Most recommendations therefore say 72-75 char lines, to leave room for 
several layers of quote characters before it will cause a rewrap @ 78 chars 
(excluding terminating CRLF.  PAN seems to wrap at 75 or earlier as needed 
depending on terminating word length, if you have autowrap on or hit the wrap 
button.  That should not change whether or not the first few characters are 
spaces or some other character.  If the line is over 75 characters including 
the indenting spaces, it should wrap to the next line, regardless of the 
length of the next line.  Are you saying this is NOT what it does?  

I just tested it here, using a 5 character indent so the visible characters 
actually began at space 6.  It seems to work as it should here.  Try it.  
First, repeat the characters 1-9 and a space, in that order.  You get 7 full 
sequences and PAN wraps the 8th one on 6.  That's 75 char line width as it's 
supposed to be.  Then, try the same thing with the first five characters 
spaces, and beginning at 6 instead of one since the first five chars are 
space.  As expected, you get (or at least I get) the first incomplete 
sequence, 6 full sequences, and a wrap typing the 6 on the next one.  Again, 
that's wrapping as it should at space 75.  Where is the problem?

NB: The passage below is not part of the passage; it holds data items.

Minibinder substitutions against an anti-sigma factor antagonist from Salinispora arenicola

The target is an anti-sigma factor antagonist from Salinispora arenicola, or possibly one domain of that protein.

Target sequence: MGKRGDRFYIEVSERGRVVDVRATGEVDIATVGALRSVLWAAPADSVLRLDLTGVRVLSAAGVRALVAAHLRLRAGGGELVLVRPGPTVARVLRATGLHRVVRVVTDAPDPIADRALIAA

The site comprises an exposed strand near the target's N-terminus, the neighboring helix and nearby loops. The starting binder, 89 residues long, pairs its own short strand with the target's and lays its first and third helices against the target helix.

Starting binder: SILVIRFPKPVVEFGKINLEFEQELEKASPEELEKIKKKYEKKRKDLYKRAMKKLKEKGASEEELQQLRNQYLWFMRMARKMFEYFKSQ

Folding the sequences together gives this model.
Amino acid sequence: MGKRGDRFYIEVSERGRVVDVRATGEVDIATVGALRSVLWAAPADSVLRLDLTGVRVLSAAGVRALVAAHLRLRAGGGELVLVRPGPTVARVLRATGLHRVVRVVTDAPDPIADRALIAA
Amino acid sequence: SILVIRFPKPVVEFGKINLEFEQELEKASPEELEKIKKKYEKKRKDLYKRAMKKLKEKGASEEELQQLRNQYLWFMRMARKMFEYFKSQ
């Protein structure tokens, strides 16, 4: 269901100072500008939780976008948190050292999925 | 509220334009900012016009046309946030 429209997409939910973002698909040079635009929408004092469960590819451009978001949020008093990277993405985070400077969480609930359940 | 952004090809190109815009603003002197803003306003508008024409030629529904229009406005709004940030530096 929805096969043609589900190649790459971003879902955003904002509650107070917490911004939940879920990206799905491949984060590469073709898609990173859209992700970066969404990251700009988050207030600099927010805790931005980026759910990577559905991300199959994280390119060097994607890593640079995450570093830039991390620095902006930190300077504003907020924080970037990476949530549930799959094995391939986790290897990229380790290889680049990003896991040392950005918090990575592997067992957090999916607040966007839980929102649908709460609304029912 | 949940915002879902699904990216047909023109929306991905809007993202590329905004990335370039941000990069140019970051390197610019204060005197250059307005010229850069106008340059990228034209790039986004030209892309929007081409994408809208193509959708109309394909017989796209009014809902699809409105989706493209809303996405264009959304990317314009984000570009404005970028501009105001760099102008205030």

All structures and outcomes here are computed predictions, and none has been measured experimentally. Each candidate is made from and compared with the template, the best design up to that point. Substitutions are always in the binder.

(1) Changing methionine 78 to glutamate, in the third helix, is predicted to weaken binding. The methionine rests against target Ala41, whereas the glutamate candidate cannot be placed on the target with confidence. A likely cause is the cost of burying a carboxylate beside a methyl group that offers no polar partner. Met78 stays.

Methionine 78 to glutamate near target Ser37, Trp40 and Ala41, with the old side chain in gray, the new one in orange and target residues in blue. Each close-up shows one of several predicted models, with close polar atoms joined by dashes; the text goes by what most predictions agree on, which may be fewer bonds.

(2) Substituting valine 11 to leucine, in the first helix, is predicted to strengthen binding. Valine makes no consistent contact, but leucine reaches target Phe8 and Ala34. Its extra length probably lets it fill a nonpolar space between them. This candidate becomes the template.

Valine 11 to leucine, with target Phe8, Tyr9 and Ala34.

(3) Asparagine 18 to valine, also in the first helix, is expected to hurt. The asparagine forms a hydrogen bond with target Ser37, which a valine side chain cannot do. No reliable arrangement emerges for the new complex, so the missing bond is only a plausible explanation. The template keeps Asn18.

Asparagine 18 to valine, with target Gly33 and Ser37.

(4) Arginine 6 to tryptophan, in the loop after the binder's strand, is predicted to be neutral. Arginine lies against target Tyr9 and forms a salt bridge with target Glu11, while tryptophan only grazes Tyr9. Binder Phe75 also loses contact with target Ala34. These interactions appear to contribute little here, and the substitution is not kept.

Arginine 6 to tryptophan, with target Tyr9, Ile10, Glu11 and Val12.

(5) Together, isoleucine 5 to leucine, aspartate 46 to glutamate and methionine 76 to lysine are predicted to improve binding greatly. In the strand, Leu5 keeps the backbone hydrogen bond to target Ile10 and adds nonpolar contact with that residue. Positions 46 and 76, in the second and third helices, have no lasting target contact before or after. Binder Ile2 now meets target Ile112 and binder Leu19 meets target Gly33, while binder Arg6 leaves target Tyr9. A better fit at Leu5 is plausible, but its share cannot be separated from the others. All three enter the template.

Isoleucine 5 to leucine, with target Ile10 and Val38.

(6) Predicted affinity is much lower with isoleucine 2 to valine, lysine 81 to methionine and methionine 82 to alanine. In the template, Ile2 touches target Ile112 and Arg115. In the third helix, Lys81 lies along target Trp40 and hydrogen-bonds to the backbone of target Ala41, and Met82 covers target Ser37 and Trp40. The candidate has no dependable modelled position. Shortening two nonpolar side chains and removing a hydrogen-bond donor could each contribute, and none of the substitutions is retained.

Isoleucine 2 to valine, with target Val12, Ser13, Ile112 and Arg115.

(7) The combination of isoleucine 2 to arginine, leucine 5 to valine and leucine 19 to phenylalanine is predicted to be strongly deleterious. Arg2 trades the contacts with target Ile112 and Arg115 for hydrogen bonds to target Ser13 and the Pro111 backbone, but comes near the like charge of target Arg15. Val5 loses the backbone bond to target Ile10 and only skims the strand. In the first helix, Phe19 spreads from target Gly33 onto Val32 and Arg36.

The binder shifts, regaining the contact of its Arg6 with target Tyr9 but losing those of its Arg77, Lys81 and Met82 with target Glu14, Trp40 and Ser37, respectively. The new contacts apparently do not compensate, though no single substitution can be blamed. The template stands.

Of course, you can always turn off autowrap, or otherwise format the line 
manually, so it wraps as you desire.  Of course, this is more work.  However, 
that's the way the recommendations say it should be done, and one of PAN's 
primary goals is to be and remain GNSKA compliant,* so I doubt that is going 
to change, unless of course the actual behavior is buggy, that is, not as 
described above.

* PAN was GNSKA evaluated and certified 100% on both MUSTs and SHOULDs, PAN 
version 0.9.3, evaluation report  url below.  Note point 14, 80 char line 
length SHOULDs.  PAN is the ONLY *ix newsreader to get a perfect 100% score, 
and the developers are rightfully VERY proud of that fact.  They are NOT 
planning to intentionally change that (the question has come up b4 in other 
areas), altho it's Software Libre (GNU GPL v 2), and you are of course free 
to get the source and make any changes desired b4 compiling it for your own 
use or redistribution in compliance with the license.  Should you wish to do 
so, ask, as others have, and they likely will even point out the lines that 
need changed to do what you wish, as they have b4.  However, the binaries or 
source coming out of pan.rebelbase.com WILL remain 100% GNSKA compliant, to 
the best of their ability, according to previous statements, so don't expect 
any changes contrary to that to be made standard.  If that's what you want, 
then yes, that DOES mean finding another newsreader, as PAN isn't the one for 
you.

http://www.xs4all.nl/~js/gnksa/Evaluations/pan-0.9.3.txt

-- 
Duncan - List replies preferred.
"They that can give up essential liberty to obtain a little
temporary safety, deserve neither liberty nor safety."